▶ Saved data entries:
□ □ □ □

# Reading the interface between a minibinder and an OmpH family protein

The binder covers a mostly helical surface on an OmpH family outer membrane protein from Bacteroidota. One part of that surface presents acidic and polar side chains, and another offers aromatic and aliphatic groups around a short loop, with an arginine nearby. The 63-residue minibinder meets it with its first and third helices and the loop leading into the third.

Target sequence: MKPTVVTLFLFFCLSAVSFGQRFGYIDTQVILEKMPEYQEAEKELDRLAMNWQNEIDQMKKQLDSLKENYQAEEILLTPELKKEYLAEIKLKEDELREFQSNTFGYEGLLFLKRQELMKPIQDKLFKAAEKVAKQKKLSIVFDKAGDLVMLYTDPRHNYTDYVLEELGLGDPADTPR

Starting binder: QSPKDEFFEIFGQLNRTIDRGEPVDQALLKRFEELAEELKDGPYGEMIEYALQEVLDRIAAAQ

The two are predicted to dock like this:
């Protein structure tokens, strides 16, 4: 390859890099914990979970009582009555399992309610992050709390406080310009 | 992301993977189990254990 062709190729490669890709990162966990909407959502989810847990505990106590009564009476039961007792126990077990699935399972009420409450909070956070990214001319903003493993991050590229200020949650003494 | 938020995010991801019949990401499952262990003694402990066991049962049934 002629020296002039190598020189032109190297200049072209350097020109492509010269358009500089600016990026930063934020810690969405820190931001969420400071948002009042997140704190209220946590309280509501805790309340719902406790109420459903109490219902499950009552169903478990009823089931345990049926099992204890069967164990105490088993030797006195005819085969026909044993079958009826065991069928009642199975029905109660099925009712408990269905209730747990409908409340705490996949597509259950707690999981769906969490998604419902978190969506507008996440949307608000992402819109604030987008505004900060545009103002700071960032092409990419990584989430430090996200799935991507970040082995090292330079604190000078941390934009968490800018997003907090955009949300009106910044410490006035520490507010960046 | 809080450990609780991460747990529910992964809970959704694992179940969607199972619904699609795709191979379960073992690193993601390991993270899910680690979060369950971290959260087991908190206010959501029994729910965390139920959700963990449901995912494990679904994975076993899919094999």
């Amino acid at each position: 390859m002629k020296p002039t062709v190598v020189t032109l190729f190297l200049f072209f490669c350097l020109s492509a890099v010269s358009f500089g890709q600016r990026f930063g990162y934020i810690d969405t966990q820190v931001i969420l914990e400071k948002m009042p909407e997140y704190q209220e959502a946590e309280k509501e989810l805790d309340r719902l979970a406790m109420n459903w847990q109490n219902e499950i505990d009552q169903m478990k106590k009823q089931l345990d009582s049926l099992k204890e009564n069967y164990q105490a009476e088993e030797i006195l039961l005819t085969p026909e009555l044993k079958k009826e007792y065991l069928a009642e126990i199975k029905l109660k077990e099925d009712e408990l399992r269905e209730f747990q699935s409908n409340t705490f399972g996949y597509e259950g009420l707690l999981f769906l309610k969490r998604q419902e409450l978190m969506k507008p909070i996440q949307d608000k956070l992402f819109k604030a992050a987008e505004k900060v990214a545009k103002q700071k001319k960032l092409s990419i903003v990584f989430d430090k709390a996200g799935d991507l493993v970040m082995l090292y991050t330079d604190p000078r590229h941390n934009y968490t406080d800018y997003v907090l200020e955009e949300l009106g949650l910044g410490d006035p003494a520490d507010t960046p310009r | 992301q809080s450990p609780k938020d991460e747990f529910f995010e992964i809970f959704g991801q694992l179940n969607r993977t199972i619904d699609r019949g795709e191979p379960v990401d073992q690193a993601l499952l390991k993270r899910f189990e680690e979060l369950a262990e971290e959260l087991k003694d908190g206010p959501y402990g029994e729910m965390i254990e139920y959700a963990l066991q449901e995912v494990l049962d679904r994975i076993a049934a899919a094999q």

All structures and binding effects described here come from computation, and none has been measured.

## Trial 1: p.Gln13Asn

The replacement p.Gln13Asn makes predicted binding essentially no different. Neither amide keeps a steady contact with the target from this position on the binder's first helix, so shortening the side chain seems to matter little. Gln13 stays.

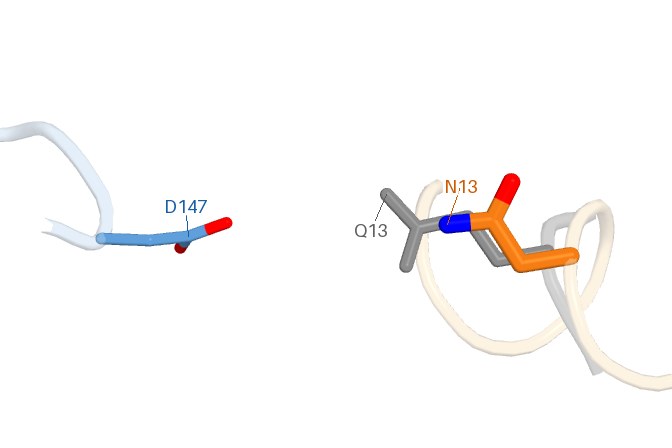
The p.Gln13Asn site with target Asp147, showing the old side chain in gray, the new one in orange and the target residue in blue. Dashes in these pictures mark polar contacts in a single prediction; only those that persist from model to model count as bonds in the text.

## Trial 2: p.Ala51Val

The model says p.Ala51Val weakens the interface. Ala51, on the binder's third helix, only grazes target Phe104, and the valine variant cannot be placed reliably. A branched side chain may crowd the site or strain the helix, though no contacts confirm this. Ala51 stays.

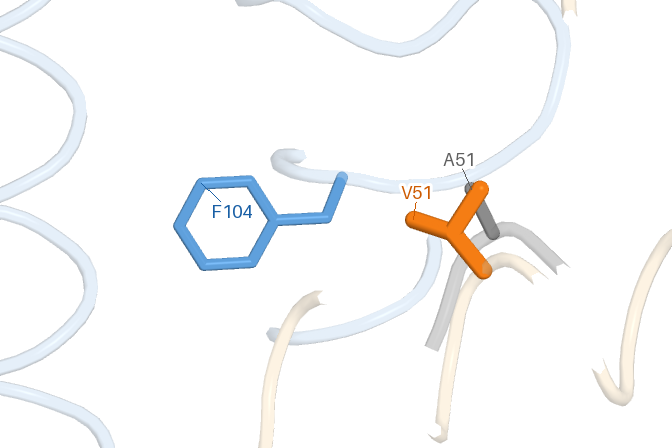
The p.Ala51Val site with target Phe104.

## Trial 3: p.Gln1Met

□ □ □ □

▶ Required work:
Exactly as written, copy the lines from the one containing "The p.Ala51Val site with target Phe104." to the end of the entries, both ends included.

▶ Written answer:
The p.Ala51Val site with target Phe104.

## Trial 3: p.Gln1Met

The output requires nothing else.